The node stores a number of files in: /home/$USER/.local/share/polkadot/chains/<chain name>/. You can set a custom path with --base-path <path>.

keystore

The keystore stores session keys, which are important for validator operations.

db

The database stores blocks and the state trie. If you are running a validator node, it also stores GRANDPA pre-votes and pre-commits and the offchain-worker DB. Use caution when migrating validator nodes to avoid equivocation. If you want to start a new machine without resyncing, you can stop your node, back up the DB, and move it to a new machine.

To delete your DB and re-sync from genesis, run:

polkadot purge-chain

VALIDATORS SHOULD SYNC USING THE ROCKSDB BACKEND

This is implicit by default, but can be explicit by passing the --database RocksDb flag. In the future, it is recommended to switch to using the faster and more efficient ParityDb option. Switching between database backends will require a resync.
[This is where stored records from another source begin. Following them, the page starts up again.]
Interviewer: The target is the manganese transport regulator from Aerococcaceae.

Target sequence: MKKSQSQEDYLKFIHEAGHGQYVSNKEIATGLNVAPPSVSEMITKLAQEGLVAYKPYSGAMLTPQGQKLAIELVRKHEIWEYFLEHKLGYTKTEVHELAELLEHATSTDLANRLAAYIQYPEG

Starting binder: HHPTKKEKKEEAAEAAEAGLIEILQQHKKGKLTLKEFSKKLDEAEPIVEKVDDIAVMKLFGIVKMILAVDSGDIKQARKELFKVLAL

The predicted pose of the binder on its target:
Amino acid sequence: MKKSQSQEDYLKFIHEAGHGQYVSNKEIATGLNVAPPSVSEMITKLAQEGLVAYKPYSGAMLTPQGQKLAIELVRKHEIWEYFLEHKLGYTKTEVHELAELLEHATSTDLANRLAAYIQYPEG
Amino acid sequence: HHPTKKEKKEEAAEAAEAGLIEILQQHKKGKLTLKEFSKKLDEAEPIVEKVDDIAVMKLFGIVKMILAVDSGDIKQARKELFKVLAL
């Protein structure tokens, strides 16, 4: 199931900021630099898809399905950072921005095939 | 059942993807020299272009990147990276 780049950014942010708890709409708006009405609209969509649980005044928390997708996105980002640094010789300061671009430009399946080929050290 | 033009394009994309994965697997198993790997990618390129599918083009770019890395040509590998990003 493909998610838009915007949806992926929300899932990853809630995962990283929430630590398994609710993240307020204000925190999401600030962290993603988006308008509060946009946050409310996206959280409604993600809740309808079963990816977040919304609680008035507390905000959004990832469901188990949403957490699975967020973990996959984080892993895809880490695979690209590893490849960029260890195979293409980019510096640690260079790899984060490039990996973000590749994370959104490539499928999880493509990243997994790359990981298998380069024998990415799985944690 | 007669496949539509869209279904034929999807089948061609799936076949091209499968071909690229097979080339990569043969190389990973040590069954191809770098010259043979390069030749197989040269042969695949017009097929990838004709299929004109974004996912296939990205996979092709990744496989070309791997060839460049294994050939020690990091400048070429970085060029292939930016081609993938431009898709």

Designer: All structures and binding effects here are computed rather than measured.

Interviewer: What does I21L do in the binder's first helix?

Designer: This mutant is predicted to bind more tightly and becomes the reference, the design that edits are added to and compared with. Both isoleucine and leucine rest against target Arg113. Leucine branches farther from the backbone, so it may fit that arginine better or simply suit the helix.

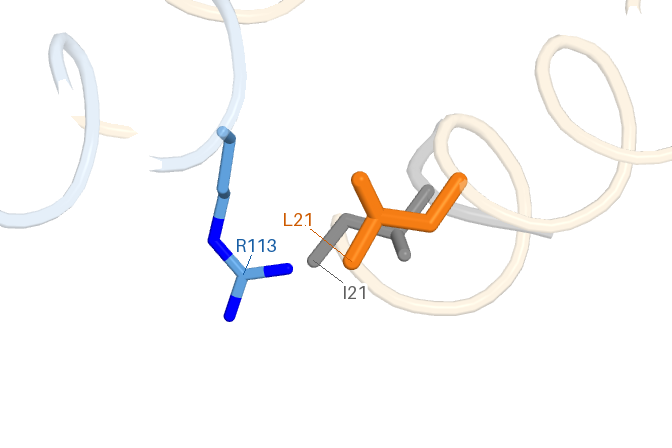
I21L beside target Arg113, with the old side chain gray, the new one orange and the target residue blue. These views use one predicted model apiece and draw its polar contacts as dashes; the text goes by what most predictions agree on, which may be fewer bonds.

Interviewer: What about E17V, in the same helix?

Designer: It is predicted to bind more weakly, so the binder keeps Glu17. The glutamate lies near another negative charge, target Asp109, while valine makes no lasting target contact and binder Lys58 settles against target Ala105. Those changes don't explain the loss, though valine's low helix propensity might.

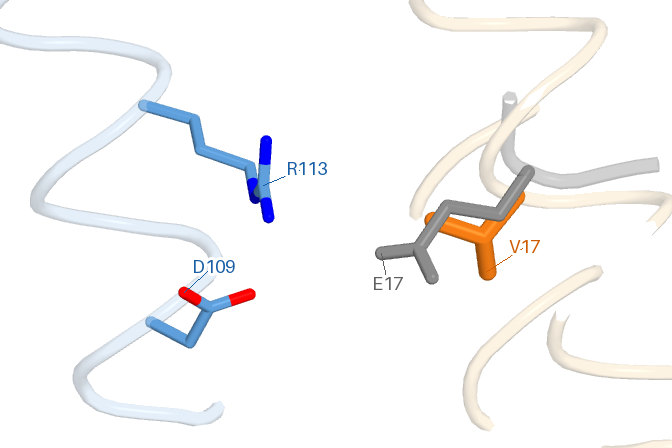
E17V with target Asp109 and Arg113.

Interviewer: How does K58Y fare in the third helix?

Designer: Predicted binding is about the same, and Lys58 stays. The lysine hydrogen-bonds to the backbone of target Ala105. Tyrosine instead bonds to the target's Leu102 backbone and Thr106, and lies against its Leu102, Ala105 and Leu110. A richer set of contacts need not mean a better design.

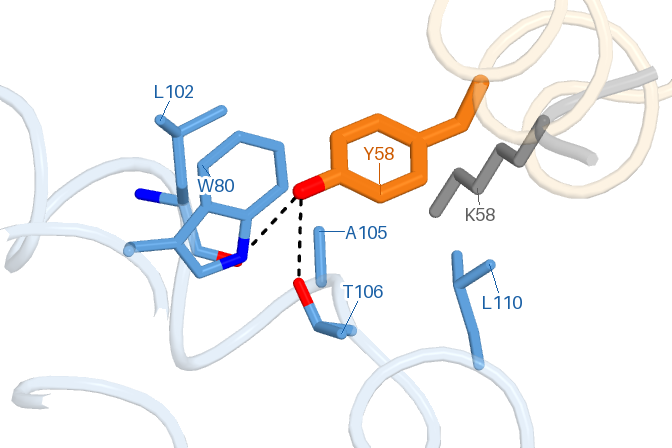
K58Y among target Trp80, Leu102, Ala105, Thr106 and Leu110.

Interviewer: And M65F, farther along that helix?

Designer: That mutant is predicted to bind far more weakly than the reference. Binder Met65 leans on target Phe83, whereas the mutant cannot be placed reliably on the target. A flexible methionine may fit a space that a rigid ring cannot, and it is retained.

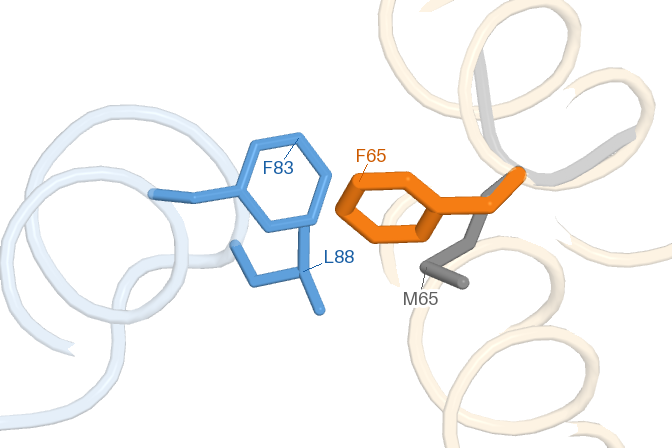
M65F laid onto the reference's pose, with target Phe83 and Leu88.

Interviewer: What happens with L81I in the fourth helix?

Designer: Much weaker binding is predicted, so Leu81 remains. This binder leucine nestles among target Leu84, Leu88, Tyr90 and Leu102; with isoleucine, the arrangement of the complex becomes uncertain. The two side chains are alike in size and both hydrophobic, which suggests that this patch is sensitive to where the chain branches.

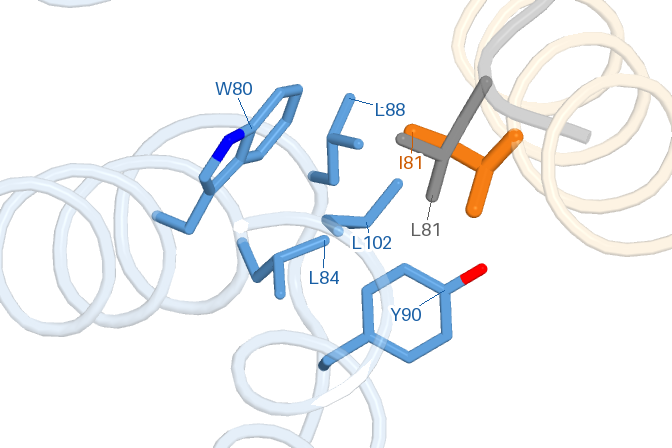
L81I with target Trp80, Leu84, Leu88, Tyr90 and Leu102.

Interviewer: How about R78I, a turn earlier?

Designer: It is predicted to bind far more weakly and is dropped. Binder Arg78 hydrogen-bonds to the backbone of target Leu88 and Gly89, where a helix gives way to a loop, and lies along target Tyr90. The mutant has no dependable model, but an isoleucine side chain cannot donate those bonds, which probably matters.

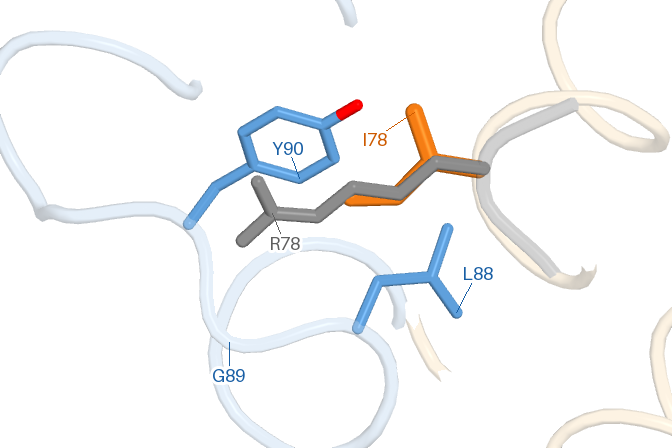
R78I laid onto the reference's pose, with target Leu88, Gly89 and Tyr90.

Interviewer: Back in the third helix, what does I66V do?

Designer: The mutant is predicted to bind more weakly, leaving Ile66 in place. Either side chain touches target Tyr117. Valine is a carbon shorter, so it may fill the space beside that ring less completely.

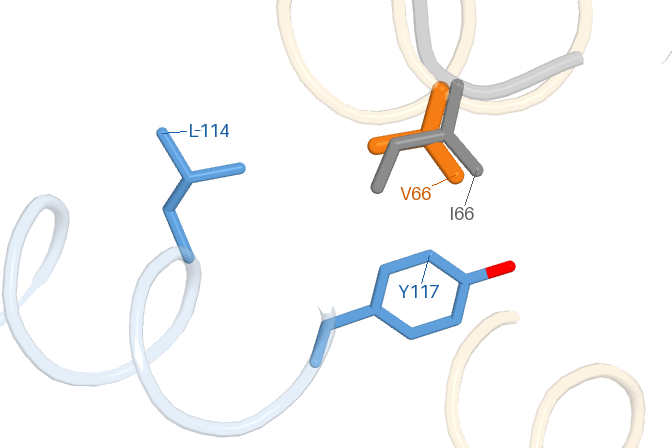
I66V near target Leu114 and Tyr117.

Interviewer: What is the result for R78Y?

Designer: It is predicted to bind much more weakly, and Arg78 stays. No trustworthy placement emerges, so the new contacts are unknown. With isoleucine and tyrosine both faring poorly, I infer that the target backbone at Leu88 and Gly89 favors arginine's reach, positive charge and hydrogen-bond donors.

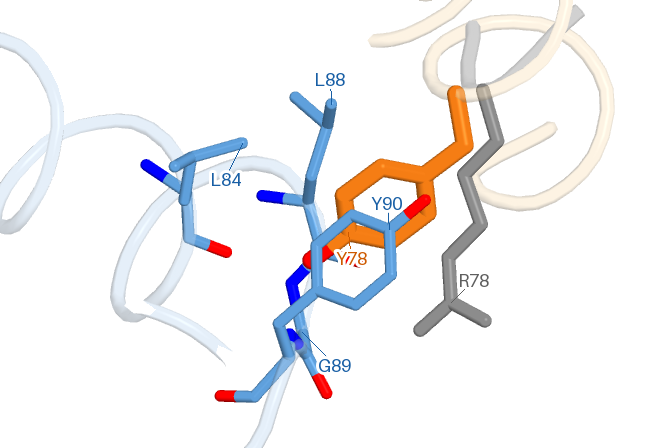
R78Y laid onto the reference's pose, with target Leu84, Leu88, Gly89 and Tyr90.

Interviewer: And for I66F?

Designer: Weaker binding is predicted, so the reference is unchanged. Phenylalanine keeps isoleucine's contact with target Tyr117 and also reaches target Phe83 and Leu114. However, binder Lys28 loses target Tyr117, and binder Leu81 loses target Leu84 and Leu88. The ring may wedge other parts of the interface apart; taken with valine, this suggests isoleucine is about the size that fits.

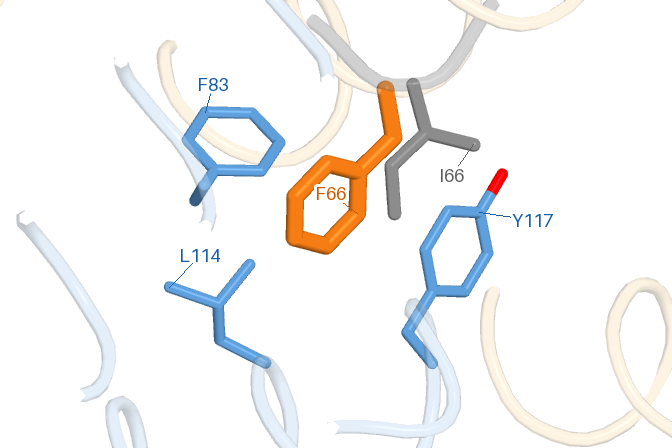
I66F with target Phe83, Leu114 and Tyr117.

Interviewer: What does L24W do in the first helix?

If you want to test out ParityDB you can add the flag --database paritydb.

Deployment Tools

Web3 Foundation maintains Polkadot Deployer, which allows you to create local or remote cloud deployments of Polkadot nodes. See the README for instructions.

Validators, see the validator setup guide for information specific to deploying validator nodes.

Monitoring and Telemetry

Node status

You can check the node's health via RPC with:

curl -H "Content-Type: application/json" --data '{ "jsonrpc":"2.0", "method":"system_health", "params":[],"id":1 }' localhost:9933 

Logs

The Polkadot client has a number of log targets. The most interesting to users may be:

  • afg (Al's Finality Gadget - GRANDPA consensus)

  • babe

  • telemetry

  • txpool

  • usage

Other targets include: db, gossip, peerset, state-db, state-trace, sub-libp2p, trie, wasm-executor, wasm-heap.

The log levels, from least to most verbose, are:

  • error

  • warn

  • info

  • debug

  • trace

All targets are set to info logging by default. You can adjust individual log levels using the --log (-l short) option, for example -l afg=trace,sync=debug or globally with -ldebug.

Telemetry & Metrics

The Parity Polkadot client connects to telemetry by default. You can disable it with --no-telemetry, or connect only to specified telemetry servers with the --telemetry-url option (see the help options for instructions). Connecting to public telemetry may expose information that puts your node at higher risk of attack. You can run your own, private telemetry server or deploy a substrate-telemetry instance to a Kubernetes cluster using this Helm chart.

The node also exposes a Prometheus endpoint by default (disable with --no-prometheus). Substrate has a vizualizing node metrics tutorial which uses this endpoint.